Kuasa Pertamina dalam Migas harus dikembalikan



JAKARTA. Tidak hanya sejumlah tokoh nasional dan organisasi keagamaan yang menggugat Undang Undang Nomor Nomor 22 Tahun 2001 tentang Minyak dan Gas Bumi (Migas) ke Mahkamah Konstitusi(MK). Federasi Serikat Pekerja Pertamina Bersatu (FSPPB) dan Konfederasi Serikat Pekerja Migas Indonesia (KSPMI) juga melakukan langkah serupa.

Sidang uji materi ini sudah berlangsung tiga kali. Kemarin, sidang meminta keterangan pemohon dan saksi dari pemohon. FSPPB dan KSPMI sebagai pemohon menggugat beberapa pasal dalam UU Migas yang dianggap bertentangan dengan pasal 28D ayat 1 dan pasal 33 ayat 2 dan 3 UUD 1945. Ambil contoh, tentang pemisahan pelaksana dan pengatur hulu dan hilir migas. Akibat dari pemisahan ini, kuasa negara di migas menjadi lemah.

Ugan Gandar, Presiden FSPPB bilang, pemisahan itu mendorong Pertamina mendirikan anak perusahaan baru. “Dengan anak usaha baru, maka berpotensi melahirkan pemilik baru sehingga peran Pertamina sebagai milik negara jadi lemah,” ujarnya, kemarin.

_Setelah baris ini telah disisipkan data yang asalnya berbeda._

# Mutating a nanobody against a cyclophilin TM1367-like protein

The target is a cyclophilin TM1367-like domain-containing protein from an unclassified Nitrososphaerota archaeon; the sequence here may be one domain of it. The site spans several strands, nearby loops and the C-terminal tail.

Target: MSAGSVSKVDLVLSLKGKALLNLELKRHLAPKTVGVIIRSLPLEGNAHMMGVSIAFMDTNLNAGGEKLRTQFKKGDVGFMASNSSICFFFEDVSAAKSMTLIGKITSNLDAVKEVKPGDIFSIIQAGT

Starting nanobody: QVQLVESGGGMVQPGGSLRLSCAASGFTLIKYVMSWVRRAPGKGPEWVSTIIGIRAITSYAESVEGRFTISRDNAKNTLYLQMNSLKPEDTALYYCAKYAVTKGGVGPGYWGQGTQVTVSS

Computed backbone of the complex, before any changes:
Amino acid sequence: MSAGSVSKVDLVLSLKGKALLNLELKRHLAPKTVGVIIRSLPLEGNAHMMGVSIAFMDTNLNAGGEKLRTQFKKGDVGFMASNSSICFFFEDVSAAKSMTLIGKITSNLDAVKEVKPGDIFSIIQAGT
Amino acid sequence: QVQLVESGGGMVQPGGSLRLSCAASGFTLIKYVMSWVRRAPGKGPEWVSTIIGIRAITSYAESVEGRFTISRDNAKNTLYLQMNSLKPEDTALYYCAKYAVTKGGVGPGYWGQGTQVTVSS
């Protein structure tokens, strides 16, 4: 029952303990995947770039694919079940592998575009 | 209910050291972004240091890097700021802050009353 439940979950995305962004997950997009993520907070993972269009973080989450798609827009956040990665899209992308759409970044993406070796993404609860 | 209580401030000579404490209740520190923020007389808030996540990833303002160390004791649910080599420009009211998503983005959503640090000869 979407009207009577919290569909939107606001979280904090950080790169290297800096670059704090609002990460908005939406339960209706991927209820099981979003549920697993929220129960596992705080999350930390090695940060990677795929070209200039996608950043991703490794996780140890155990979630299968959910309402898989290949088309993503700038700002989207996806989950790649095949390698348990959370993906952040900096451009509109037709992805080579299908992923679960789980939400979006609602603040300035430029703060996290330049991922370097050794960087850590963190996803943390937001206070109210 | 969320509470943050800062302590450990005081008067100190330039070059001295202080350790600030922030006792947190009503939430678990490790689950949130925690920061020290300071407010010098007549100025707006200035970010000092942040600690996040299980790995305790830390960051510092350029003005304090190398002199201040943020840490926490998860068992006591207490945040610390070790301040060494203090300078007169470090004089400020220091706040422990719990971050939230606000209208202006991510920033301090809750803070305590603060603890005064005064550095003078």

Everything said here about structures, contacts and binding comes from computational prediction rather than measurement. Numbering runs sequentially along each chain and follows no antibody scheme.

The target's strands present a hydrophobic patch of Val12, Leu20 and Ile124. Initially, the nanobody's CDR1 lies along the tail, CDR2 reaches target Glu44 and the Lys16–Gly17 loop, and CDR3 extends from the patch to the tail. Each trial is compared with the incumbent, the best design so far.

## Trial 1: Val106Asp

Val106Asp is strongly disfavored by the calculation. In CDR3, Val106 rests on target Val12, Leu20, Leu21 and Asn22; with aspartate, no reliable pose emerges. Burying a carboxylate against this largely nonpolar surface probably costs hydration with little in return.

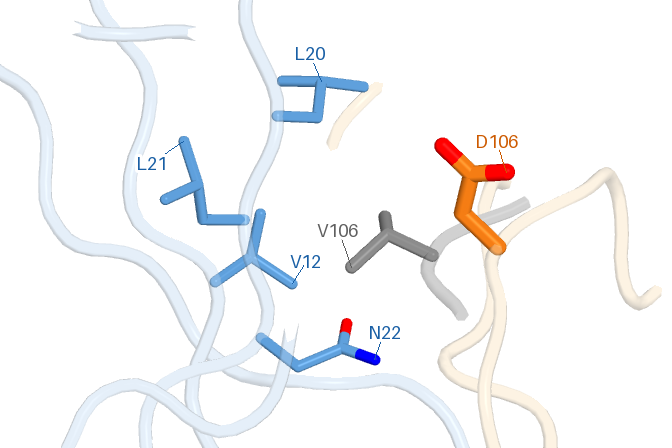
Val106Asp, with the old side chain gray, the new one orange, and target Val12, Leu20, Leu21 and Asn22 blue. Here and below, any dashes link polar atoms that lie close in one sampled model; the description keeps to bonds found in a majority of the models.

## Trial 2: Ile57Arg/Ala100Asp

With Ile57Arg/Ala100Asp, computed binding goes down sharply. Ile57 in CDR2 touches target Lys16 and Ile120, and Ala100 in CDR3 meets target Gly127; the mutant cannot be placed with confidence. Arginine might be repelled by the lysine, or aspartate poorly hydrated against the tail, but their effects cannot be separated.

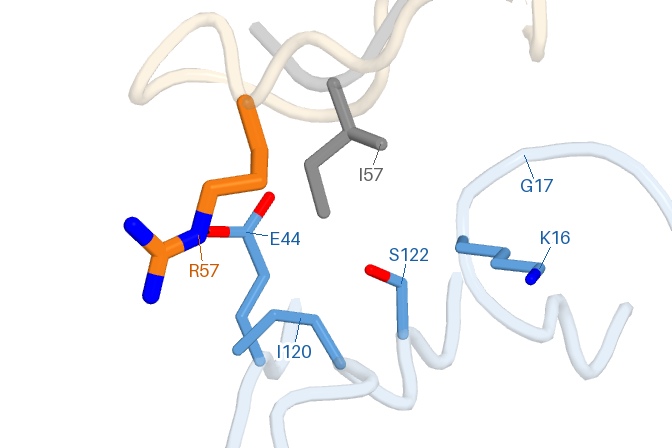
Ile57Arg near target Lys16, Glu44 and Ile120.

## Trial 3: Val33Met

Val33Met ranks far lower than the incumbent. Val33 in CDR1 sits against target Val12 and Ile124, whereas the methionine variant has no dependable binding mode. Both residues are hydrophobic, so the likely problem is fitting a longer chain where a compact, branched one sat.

Faisal Yusra, Presiden KSPMI menambahkan, dengan dibatalkannya beberapa pasal di UU Migas, diharapkan peran Pertamina kembali kuat. Ia berharap, peran Badan Pelaksana Hulu Minyak dan Gas Bumi(BP Migas) sebagai pengawas dan negosiator dengan perusahaan migas baik nasional maupun asing, akan digantikan oleh Pertamina.

Ekonom UGM Revrisond Baswir, saksi ahli dari pemohon juga meminta MK membatalkan beberapa pasal di UU Migas yang digugat pemohon. “Pertamina harus kembali diberikan kekuasaan di pengawasan dan negosiasi eksploitasi kawasan minyak dengan kontraktor asing,” ungkapnya.

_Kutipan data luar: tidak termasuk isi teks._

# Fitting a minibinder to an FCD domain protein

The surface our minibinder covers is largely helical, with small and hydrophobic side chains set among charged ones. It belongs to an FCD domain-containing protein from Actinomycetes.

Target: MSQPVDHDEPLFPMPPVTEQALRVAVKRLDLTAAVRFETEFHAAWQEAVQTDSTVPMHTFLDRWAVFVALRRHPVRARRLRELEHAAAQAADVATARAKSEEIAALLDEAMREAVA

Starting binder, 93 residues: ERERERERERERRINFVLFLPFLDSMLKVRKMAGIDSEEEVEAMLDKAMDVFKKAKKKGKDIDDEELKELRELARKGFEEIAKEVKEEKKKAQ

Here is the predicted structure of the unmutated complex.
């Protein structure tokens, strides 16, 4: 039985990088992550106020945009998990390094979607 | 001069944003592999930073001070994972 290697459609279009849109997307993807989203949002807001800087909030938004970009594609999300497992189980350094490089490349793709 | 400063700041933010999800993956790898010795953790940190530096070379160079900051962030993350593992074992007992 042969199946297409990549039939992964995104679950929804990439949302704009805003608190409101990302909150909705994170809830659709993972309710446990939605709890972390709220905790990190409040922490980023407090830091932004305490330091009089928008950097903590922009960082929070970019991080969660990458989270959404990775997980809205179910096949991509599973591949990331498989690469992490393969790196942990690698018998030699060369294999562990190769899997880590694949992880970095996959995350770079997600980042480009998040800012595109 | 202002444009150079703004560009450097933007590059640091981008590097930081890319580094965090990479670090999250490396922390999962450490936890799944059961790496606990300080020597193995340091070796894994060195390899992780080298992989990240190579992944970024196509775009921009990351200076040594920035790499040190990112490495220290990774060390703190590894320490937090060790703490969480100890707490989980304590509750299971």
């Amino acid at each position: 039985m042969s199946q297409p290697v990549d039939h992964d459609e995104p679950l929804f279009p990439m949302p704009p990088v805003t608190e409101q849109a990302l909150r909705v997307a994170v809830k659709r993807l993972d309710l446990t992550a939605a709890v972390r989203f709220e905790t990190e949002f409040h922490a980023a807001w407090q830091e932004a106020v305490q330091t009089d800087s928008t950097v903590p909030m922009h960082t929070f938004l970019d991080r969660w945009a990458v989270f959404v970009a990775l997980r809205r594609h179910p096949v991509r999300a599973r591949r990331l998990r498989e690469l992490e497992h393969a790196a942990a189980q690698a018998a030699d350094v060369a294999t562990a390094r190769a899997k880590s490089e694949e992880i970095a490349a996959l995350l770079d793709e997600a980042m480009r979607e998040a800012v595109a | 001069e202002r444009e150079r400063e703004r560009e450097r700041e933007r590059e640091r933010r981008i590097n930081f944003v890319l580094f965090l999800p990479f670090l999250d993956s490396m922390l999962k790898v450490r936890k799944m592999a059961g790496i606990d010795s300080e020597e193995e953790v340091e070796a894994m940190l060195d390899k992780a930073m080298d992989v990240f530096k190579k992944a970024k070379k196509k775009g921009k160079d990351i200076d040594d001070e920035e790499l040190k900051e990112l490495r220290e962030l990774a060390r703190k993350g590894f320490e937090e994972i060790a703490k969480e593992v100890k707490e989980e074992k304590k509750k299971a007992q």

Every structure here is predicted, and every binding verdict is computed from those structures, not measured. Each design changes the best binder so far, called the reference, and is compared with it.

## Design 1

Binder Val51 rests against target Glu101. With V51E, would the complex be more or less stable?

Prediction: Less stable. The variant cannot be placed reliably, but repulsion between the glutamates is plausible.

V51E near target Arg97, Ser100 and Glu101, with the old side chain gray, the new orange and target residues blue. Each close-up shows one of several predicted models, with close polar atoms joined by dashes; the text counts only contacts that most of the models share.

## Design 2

Evita Legowo, Direktur Jenderal Migas Kementerian Energi dan Sumber Daya Mineral menilai, pemisahan usaha hulu dan hilir untuk optimalisasi pengusahaan di sektor migas. Ia menganggap peran BP Migas sebagai pengawas dan pengendali kegiatan hulu sudah tepat. Posisi BP Migas justru memperkuat fungsi pengawasan negara. “BP Migas bisa fokus mengawasi tanpa harus berpikir cari untung,” ujar Evita.

Ia mencontohkan, dalam kilang minyak, posisi negara masih lebih kuat ketimbang asing. Sebab, dalam kontrak kerjasama asing cuma mendapatkan porsi 15%.